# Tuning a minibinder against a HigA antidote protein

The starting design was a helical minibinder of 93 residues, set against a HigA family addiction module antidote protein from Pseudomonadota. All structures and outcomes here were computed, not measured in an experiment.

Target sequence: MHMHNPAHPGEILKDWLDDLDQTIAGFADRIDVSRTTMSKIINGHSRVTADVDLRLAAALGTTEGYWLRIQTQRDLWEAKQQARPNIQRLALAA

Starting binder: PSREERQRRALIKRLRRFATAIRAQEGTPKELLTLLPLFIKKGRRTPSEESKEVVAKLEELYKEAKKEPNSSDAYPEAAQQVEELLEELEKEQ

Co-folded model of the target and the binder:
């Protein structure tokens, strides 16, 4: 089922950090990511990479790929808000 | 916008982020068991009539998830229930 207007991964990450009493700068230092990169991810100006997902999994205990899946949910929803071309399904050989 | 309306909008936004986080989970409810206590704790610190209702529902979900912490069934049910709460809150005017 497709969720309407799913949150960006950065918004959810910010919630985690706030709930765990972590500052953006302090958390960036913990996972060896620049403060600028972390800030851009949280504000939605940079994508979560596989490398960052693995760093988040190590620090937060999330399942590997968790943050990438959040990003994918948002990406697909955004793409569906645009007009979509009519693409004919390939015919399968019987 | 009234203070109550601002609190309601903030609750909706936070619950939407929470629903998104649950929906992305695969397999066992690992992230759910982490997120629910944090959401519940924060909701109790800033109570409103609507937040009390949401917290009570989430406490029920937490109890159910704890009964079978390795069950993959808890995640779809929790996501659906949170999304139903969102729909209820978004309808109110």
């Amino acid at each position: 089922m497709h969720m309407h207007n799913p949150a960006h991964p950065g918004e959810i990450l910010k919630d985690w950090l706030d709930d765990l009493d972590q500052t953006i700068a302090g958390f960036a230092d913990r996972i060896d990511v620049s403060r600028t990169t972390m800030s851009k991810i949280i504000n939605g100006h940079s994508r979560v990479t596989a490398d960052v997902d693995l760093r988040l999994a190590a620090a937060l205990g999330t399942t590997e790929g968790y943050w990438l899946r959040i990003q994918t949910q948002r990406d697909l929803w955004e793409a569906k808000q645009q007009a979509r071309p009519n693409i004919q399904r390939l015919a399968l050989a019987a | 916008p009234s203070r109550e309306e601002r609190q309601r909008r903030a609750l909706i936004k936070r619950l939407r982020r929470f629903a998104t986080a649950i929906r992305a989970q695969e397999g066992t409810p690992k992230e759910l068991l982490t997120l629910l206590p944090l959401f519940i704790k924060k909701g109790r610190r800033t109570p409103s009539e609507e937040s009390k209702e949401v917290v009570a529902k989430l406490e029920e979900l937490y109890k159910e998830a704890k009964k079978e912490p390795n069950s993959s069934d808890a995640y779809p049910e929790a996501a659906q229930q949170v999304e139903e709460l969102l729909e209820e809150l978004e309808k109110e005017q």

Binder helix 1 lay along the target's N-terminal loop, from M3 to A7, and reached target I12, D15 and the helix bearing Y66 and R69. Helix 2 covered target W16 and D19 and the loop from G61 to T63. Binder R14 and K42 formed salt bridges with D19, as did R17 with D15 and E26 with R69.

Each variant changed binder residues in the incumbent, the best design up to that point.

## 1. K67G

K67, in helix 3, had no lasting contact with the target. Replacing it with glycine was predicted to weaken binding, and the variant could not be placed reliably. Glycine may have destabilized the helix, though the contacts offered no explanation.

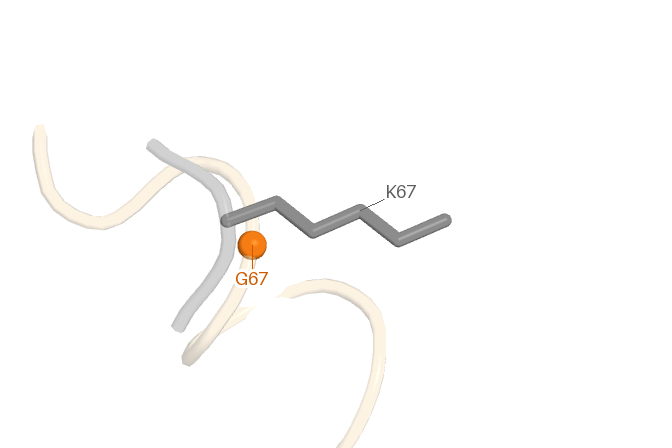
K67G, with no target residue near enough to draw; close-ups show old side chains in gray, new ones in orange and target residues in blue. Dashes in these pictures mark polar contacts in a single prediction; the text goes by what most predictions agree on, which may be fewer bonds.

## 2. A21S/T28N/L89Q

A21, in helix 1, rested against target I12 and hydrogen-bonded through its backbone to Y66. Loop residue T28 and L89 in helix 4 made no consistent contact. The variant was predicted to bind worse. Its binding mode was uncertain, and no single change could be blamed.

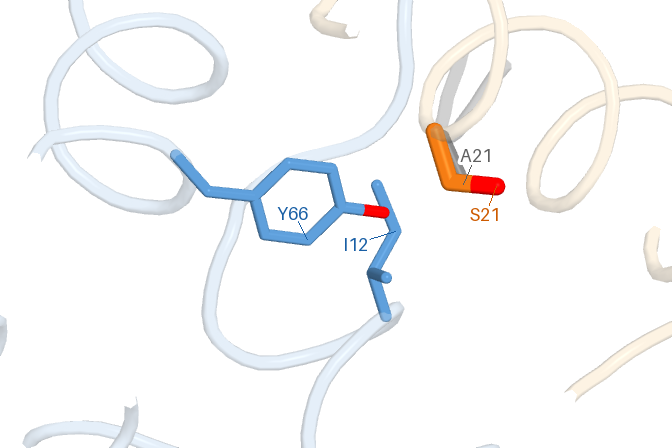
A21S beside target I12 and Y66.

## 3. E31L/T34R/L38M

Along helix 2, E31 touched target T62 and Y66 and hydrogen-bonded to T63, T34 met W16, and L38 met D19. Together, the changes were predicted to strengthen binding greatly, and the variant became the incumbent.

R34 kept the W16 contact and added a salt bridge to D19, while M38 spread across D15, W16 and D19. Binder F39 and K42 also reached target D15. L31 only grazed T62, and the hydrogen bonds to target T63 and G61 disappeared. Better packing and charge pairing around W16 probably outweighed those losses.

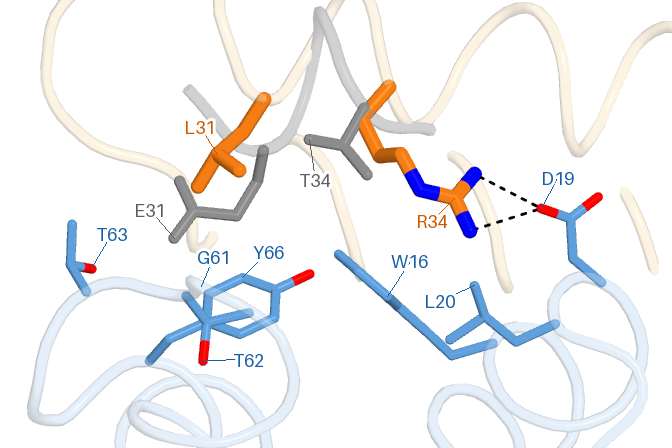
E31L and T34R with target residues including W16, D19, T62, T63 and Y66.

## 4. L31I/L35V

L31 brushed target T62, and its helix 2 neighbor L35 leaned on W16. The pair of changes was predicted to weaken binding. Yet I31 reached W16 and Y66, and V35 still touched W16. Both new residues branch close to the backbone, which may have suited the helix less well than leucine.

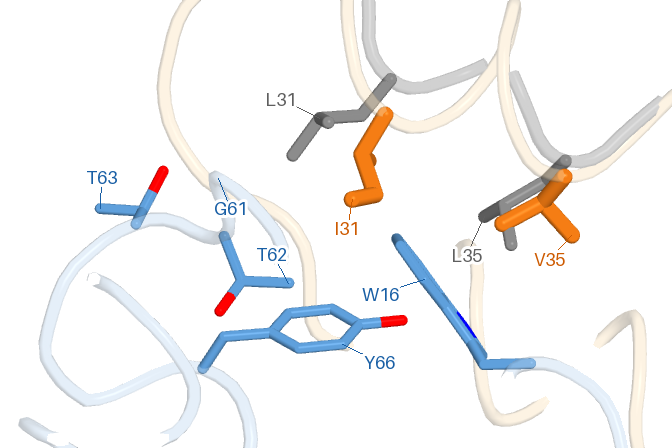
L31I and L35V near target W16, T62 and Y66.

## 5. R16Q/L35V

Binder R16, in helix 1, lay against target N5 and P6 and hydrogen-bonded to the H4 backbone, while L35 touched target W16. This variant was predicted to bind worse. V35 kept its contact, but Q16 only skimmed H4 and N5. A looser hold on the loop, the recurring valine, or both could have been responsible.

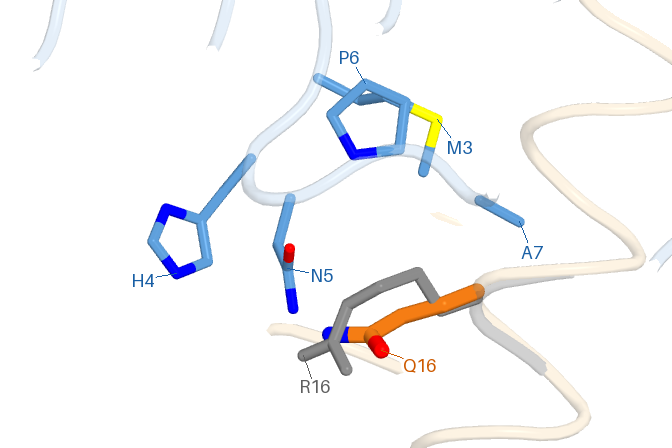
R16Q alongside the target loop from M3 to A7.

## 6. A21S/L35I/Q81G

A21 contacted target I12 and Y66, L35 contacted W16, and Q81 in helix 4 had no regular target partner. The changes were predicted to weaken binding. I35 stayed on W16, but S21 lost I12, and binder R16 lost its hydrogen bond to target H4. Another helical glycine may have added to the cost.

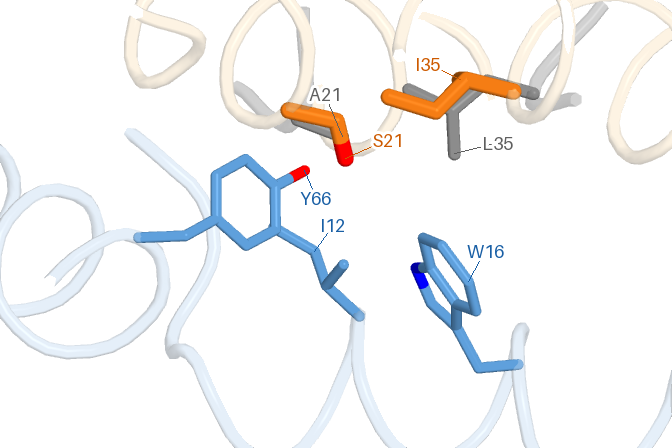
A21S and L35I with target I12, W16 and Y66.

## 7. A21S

**EXERCISE AIM:**
Filter the records for lines holding the string "from". Copy each one.

**SOLUTION FOR THIS PROBLEM:**
The starting design was a helical minibinder of 93 residues, set against a HigA family addiction module antidote protein from Pseudomonadota. All structures and outcomes here were computed, not measured in an experiment.
Binder helix 1 lay along the target's N-terminal loop, from M3 to A7, and reached target I12, D15 and the helix bearing Y66 and R69. Helix 2 covered target W16 and D19 and the loop from G61 to T63. Binder R14 and K42 formed salt bridges with D19, as did R17 with D15 and E26 with R69.
R16Q alongside the target loop from M3 to A7.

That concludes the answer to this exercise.